-- Exercise directions --
Output the data below exactly. Leave nothing out.

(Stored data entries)
▬▬▬▬▬▬

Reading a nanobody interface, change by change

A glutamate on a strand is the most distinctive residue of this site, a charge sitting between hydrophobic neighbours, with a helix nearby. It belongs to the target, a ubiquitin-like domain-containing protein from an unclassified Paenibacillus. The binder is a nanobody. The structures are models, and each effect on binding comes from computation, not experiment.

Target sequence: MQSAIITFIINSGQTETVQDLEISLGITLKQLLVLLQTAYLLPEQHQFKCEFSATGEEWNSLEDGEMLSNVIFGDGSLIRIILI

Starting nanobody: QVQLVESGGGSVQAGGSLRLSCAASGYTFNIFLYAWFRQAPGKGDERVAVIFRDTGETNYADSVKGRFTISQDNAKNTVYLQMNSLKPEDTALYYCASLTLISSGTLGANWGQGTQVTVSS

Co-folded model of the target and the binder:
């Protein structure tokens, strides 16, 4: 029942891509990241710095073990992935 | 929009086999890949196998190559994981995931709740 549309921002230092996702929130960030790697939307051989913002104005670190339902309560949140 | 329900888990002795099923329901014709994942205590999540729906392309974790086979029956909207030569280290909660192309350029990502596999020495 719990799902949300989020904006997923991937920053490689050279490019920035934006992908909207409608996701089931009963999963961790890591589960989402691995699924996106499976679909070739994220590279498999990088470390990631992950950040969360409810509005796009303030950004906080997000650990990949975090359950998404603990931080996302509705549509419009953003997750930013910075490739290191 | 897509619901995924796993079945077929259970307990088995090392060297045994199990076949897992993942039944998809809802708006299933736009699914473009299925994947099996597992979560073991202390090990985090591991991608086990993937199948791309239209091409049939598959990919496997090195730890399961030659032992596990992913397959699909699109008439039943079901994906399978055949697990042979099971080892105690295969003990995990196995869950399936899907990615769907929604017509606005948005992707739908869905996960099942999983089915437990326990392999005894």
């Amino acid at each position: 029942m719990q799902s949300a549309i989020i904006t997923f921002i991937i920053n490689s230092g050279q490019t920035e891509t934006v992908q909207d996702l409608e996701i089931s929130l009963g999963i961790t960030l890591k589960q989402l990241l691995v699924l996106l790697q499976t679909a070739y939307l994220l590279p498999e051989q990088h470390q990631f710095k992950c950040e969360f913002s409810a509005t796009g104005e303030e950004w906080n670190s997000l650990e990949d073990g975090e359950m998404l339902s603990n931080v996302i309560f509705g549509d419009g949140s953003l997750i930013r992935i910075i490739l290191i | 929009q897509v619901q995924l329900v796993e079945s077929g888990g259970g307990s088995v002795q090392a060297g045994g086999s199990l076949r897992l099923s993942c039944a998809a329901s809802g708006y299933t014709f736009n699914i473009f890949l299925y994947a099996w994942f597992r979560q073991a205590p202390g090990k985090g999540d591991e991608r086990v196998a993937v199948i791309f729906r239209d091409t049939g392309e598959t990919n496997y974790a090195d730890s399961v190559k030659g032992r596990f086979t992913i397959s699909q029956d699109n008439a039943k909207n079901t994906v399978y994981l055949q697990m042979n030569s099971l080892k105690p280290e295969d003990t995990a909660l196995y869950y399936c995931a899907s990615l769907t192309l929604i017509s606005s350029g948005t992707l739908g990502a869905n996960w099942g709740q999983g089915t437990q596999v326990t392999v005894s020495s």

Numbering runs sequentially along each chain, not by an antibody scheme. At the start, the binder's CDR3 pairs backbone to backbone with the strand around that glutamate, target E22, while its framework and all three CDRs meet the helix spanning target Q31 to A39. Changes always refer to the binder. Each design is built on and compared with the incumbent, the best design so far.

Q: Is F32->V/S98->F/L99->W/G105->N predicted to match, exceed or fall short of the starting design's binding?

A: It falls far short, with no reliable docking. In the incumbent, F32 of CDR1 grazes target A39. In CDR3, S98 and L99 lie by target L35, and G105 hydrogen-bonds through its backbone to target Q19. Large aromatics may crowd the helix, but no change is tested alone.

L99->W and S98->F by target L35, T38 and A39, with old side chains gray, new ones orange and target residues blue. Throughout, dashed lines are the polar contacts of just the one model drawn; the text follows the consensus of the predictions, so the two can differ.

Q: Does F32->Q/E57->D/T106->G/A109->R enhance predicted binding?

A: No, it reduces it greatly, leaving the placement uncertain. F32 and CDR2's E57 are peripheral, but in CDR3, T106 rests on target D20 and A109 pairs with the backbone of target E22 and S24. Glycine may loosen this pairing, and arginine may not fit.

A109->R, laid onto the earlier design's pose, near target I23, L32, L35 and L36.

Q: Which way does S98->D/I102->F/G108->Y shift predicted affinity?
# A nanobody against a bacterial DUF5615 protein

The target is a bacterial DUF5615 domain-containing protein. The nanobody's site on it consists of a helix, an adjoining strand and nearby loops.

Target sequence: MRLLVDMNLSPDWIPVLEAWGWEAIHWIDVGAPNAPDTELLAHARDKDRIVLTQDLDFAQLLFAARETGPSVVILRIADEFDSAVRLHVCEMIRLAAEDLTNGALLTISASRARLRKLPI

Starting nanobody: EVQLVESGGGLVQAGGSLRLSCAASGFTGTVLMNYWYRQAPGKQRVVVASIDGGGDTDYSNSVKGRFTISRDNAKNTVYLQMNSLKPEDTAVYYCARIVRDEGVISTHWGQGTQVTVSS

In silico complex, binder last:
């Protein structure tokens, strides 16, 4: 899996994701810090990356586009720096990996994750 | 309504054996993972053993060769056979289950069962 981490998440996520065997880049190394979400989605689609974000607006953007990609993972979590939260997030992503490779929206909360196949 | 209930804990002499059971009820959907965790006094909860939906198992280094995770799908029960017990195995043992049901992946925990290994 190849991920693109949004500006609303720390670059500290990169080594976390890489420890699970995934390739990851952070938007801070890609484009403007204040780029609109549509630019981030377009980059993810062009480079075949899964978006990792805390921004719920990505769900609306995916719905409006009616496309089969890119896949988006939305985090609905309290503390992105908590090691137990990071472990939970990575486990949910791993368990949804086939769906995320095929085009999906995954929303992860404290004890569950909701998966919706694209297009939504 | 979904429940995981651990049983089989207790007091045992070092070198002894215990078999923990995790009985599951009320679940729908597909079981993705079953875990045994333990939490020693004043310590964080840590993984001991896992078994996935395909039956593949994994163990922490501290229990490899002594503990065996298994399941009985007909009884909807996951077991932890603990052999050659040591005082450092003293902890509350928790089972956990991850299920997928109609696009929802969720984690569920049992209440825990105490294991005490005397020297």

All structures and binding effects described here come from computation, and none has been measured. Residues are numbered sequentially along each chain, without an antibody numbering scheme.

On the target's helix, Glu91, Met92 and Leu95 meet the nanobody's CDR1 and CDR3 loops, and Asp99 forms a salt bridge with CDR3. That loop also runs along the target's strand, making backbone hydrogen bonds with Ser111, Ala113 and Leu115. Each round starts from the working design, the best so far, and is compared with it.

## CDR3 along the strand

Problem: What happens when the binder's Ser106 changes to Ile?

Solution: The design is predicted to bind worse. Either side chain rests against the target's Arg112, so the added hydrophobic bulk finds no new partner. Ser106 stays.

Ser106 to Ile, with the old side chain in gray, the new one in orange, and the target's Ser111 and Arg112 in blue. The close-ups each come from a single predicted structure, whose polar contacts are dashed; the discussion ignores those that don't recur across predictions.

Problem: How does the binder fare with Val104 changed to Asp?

▬▬▬▬▬▬

-- Solution to this task --
Reading a nanobody interface, change by change

A glutamate on a strand is the most distinctive residue of this site, a charge sitting between hydrophobic neighbours, with a helix nearby. It belongs to the target, a ubiquitin-like domain-containing protein from an unclassified Paenibacillus. The binder is a nanobody. The structures are models, and each effect on binding comes from computation, not experiment.

Target sequence: MQSAIITFIINSGQTETVQDLEISLGITLKQLLVLLQTAYLLPEQHQFKCEFSATGEEWNSLEDGEMLSNVIFGDGSLIRIILI

Starting nanobody: QVQLVESGGGSVQAGGSLRLSCAASGYTFNIFLYAWFRQAPGKGDERVAVIFRDTGETNYADSVKGRFTISQDNAKNTVYLQMNSLKPEDTALYYCASLTLISSGTLGANWGQGTQVTVSS

Co-folded model of the target and the binder:
């Protein structure tokens, strides 16, 4: 029942891509990241710095073990992935 | 929009086999890949196998190559994981995931709740 549309921002230092996702929130960030790697939307051989913002104005670190339902309560949140 | 329900888990002795099923329901014709994942205590999540729906392309974790086979029956909207030569280290909660192309350029990502596999020495 719990799902949300989020904006997923991937920053490689050279490019920035934006992908909207409608996701089931009963999963961790890591589960989402691995699924996106499976679909070739994220590279498999990088470390990631992950950040969360409810509005796009303030950004906080997000650990990949975090359950998404603990931080996302509705549509419009953003997750930013910075490739290191 | 897509619901995924796993079945077929259970307990088995090392060297045994199990076949897992993942039944998809809802708006299933736009699914473009299925994947099996597992979560073991202390090990985090591991991608086990993937199948791309239209091409049939598959990919496997090195730890399961030659032992596990992913397959699909699109008439039943079901994906399978055949697990042979099971080892105690295969003990995990196995869950399936899907990615769907929604017509606005948005992707739908869905996960099942999983089915437990326990392999005894």
């Amino acid at each position: 029942m719990q799902s949300a549309i989020i904006t997923f921002i991937i920053n490689s230092g050279q490019t920035e891509t934006v992908q909207d996702l409608e996701i089931s929130l009963g999963i961790t960030l890591k589960q989402l990241l691995v699924l996106l790697q499976t679909a070739y939307l994220l590279p498999e051989q990088h470390q990631f710095k992950c950040e969360f913002s409810a509005t796009g104005e303030e950004w906080n670190s997000l650990e990949d073990g975090e359950m998404l339902s603990n931080v996302i309560f509705g549509d419009g949140s953003l997750i930013r992935i910075i490739l290191i | 929009q897509v619901q995924l329900v796993e079945s077929g888990g259970g307990s088995v002795q090392a060297g045994g086999s199990l076949r897992l099923s993942c039944a998809a329901s809802g708006y299933t014709f736009n699914i473009f890949l299925y994947a099996w994942f597992r979560q073991a205590p202390g090990k985090g999540d591991e991608r086990v196998a993937v199948i791309f729906r239209d091409t049939g392309e598959t990919n496997y974790a090195d730890s399961v190559k030659g032992r596990f086979t992913i397959s699909q029956d699109n008439a039943k909207n079901t994906v399978y994981l055949q697990m042979n030569s099971l080892k105690p280290e295969d003990t995990a909660l196995y869950y399936c995931a899907s990615l769907t192309l929604i017509s606005s350029g948005t992707l739908g990502a869905n996960w099942g709740q999983g089915t437990q596999v326990t392999v005894s020495s």

Numbering runs sequentially along each chain, not by an antibody scheme. At the start, the binder's CDR3 pairs backbone to backbone with the strand around that glutamate, target E22, while its framework and all three CDRs meet the helix spanning target Q31 to A39. Changes always refer to the binder. Each design is built on and compared with the incumbent, the best design so far.

Q: Is F32->V/S98->F/L99->W/G105->N predicted to match, exceed or fall short of the starting design's binding?

A: It falls far short, with no reliable docking. In the incumbent, F32 of CDR1 grazes target A39. In CDR3, S98 and L99 lie by target L35, and G105 hydrogen-bonds through its backbone to target Q19. Large aromatics may crowd the helix, but no change is tested alone.

L99->W and S98->F by target L35, T38 and A39, with old side chains gray, new ones orange and target residues blue. Throughout, dashed lines are the polar contacts of just the one model drawn; the text follows the consensus of the predictions, so the two can differ.

Q: Does F32->Q/E57->D/T106->G/A109->R enhance predicted binding?

A: No, it reduces it greatly, leaving the placement uncertain. F32 and CDR2's E57 are peripheral, but in CDR3, T106 rests on target D20 and A109 pairs with the backbone of target E22 and S24. Glycine may loosen this pairing, and arginine may not fit.

A109->R, laid onto the earlier design's pose, near target I23, L32, L35 and L36.

Q: Which way does S98->D/I102->F/G108->Y shift predicted affinity?
# A nanobody against a bacterial DUF5615 protein

The target is a bacterial DUF5615 domain-containing protein. The nanobody's site on it consists of a helix, an adjoining strand and nearby loops.

Target sequence: MRLLVDMNLSPDWIPVLEAWGWEAIHWIDVGAPNAPDTELLAHARDKDRIVLTQDLDFAQLLFAARETGPSVVILRIADEFDSAVRLHVCEMIRLAAEDLTNGALLTISASRARLRKLPI

Starting nanobody: EVQLVESGGGLVQAGGSLRLSCAASGFTGTVLMNYWYRQAPGKQRVVVASIDGGGDTDYSNSVKGRFTISRDNAKNTVYLQMNSLKPEDTAVYYCARIVRDEGVISTHWGQGTQVTVSS

In silico complex, binder last:
């Protein structure tokens, strides 16, 4: 899996994701810090990356586009720096990996994750 | 309504054996993972053993060769056979289950069962 981490998440996520065997880049190394979400989605689609974000607006953007990609993972979590939260997030992503490779929206909360196949 | 209930804990002499059971009820959907965790006094909860939906198992280094995770799908029960017990195995043992049901992946925990290994 190849991920693109949004500006609303720390670059500290990169080594976390890489420890699970995934390739990851952070938007801070890609484009403007204040780029609109549509630019981030377009980059993810062009480079075949899964978006990792805390921004719920990505769900609306995916719905409006009616496309089969890119896949988006939305985090609905309290503390992105908590090691137990990071472990939970990575486990949910791993368990949804086939769906995320095929085009999906995954929303992860404290004890569950909701998966919706694209297009939504 | 979904429940995981651990049983089989207790007091045992070092070198002894215990078999923990995790009985599951009320679940729908597909079981993705079953875990045994333990939490020693004043310590964080840590993984001991896992078994996935395909039956593949994994163990922490501290229990490899002594503990065996298994399941009985007909009884909807996951077991932890603990052999050659040591005082450092003293902890509350928790089972956990991850299920997928109609696009929802969720984690569920049992209440825990105490294991005490005397020297």

All structures and binding effects described here come from computation, and none has been measured. Residues are numbered sequentially along each chain, without an antibody numbering scheme.

On the target's helix, Glu91, Met92 and Leu95 meet the nanobody's CDR1 and CDR3 loops, and Asp99 forms a salt bridge with CDR3. That loop also runs along the target's strand, making backbone hydrogen bonds with Ser111, Ala113 and Leu115. Each round starts from the working design, the best so far, and is compared with it.

## CDR3 along the strand

Problem: What happens when the binder's Ser106 changes to Ile?

Solution: The design is predicted to bind worse. Either side chain rests against the target's Arg112, so the added hydrophobic bulk finds no new partner. Ser106 stays.

Ser106 to Ile, with the old side chain in gray, the new one in orange, and the target's Ser111 and Arg112 in blue. The close-ups each come from a single predicted structure, whose polar contacts are dashed; the discussion ignores those that don't recur across predictions.

Problem: How does the binder fare with Val104 changed to Asp?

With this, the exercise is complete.